Don’t plan on making the best stuff. Let your fans do that for you.

There are a lot of iPhone users

And they are more engaged than your average Joe Sixpack.

The Obama iPhone application was a huge hit because it was pretty, it was useful, and it was high-visibility.

Doing something for a high-visibility, highly engaged audience like the apple fanboys and new technology enthusiasts who own iphones is never a bad idea. Don’t underestimate the power of doing something nice for several million potential word-of-mouth allies, like making a free, killer iphone app.

Don’t try to own the brand

Just pick the symbols and let everyone else define it. One of the things that I heard a lot from McCain supporters in the last several months was how “shifty” Obama was, and how that made him hard to trust.

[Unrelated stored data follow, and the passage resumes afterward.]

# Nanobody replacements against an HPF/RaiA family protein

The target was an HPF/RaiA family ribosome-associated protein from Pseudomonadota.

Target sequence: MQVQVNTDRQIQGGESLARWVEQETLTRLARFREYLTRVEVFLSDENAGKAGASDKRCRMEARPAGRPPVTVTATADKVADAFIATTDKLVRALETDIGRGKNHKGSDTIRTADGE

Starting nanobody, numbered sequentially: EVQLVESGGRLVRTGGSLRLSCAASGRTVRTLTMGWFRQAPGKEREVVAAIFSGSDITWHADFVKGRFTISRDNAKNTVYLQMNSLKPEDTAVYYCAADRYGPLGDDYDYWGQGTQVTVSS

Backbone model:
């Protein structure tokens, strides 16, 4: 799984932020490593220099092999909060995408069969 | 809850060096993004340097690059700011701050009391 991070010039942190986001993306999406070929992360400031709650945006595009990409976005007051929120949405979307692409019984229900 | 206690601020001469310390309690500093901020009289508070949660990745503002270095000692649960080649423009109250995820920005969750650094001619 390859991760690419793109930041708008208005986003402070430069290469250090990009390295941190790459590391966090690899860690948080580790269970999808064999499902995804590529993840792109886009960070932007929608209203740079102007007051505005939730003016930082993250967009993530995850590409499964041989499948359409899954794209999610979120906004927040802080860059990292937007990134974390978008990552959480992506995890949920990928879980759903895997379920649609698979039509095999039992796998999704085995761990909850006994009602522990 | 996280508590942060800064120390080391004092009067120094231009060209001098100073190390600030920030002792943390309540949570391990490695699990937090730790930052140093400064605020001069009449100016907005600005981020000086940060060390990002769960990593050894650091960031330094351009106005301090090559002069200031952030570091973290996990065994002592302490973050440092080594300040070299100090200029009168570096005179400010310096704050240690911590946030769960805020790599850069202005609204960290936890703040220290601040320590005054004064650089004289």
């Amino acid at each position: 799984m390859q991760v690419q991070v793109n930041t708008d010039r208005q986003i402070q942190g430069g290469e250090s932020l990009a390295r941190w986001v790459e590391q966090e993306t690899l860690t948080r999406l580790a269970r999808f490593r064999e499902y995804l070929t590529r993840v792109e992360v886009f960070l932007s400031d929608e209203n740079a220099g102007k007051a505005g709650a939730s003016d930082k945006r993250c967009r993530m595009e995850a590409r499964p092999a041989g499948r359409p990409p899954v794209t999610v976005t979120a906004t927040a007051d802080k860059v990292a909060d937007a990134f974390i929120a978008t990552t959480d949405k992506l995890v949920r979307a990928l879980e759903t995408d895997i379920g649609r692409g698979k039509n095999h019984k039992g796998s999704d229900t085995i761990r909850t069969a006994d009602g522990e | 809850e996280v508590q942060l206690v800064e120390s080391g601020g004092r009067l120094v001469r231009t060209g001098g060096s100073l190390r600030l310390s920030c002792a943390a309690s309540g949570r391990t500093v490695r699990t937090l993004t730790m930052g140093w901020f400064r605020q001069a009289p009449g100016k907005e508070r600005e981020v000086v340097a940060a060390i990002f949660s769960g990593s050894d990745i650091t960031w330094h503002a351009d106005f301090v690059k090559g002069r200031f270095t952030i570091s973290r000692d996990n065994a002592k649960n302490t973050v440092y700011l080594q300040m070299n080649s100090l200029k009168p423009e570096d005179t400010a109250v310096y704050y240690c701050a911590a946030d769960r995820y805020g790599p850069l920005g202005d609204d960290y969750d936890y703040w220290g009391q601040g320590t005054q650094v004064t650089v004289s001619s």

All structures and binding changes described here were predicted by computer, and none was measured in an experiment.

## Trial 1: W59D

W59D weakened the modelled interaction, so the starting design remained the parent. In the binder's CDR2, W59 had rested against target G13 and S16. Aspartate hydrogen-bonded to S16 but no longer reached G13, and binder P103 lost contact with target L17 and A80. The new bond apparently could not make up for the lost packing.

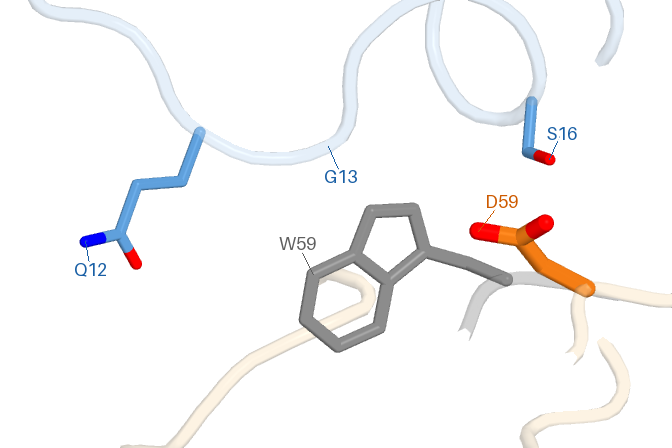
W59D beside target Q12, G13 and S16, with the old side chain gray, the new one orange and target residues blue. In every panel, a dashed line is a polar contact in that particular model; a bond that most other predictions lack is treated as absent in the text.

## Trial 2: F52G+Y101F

The fact of the matter is that he wasn’t all that shifty, he was just breaking the mold and letting his supporters define his brand instead of trying to push and control the message down the line. His policies were clearly stated on his web site, but his brand was open to interpretation, and he benefited greatly from it.

I also think it contributed to his authenticity. What, a feedback loop? Go figure.

Empower the user

One of my favorite quotes is this one:

“We are the ones we’ve been waiting for. We are the change that we seek.”

What’s significant about it for is the hard-to-swallow idea that in a good social media campaign, the end-user is part of the process. If you choose to listen, there is a lot that your users can tell you about your product, about what can make it better, about what is already good.

But you have to empower them. Give them the tools to talk to you and to each other. Build a customer community on top of your existing web site. Hold real-life events. Include your customers in your process.

Ask for money

This seems like an odd note to end on. After all, a political campaign is essentially a donation machine for “public good”; a company is a commercial entity, and people don’t necessarily feel as kindly to it.

But the secret isn’t to ask for donations, the secret is to ask for money. So many new web services are trying really really hard to provide marginal value to users so that they can charge a third party (advertisers) to make money.

The going assumption is that consumers won’t spend money on the internet. That is completely and totally wrong. Just look around you; Blog Mastermind, Teaching Sells, Product Launch Formula, Amazon.com…it doesn’t take long to realize that consumers online are still people online, and what many struggling companies have completely failed to do is ask for money.

If your are providing value to people, they’ll pay for it. If not, then it’s time to improve your product. No more excuses.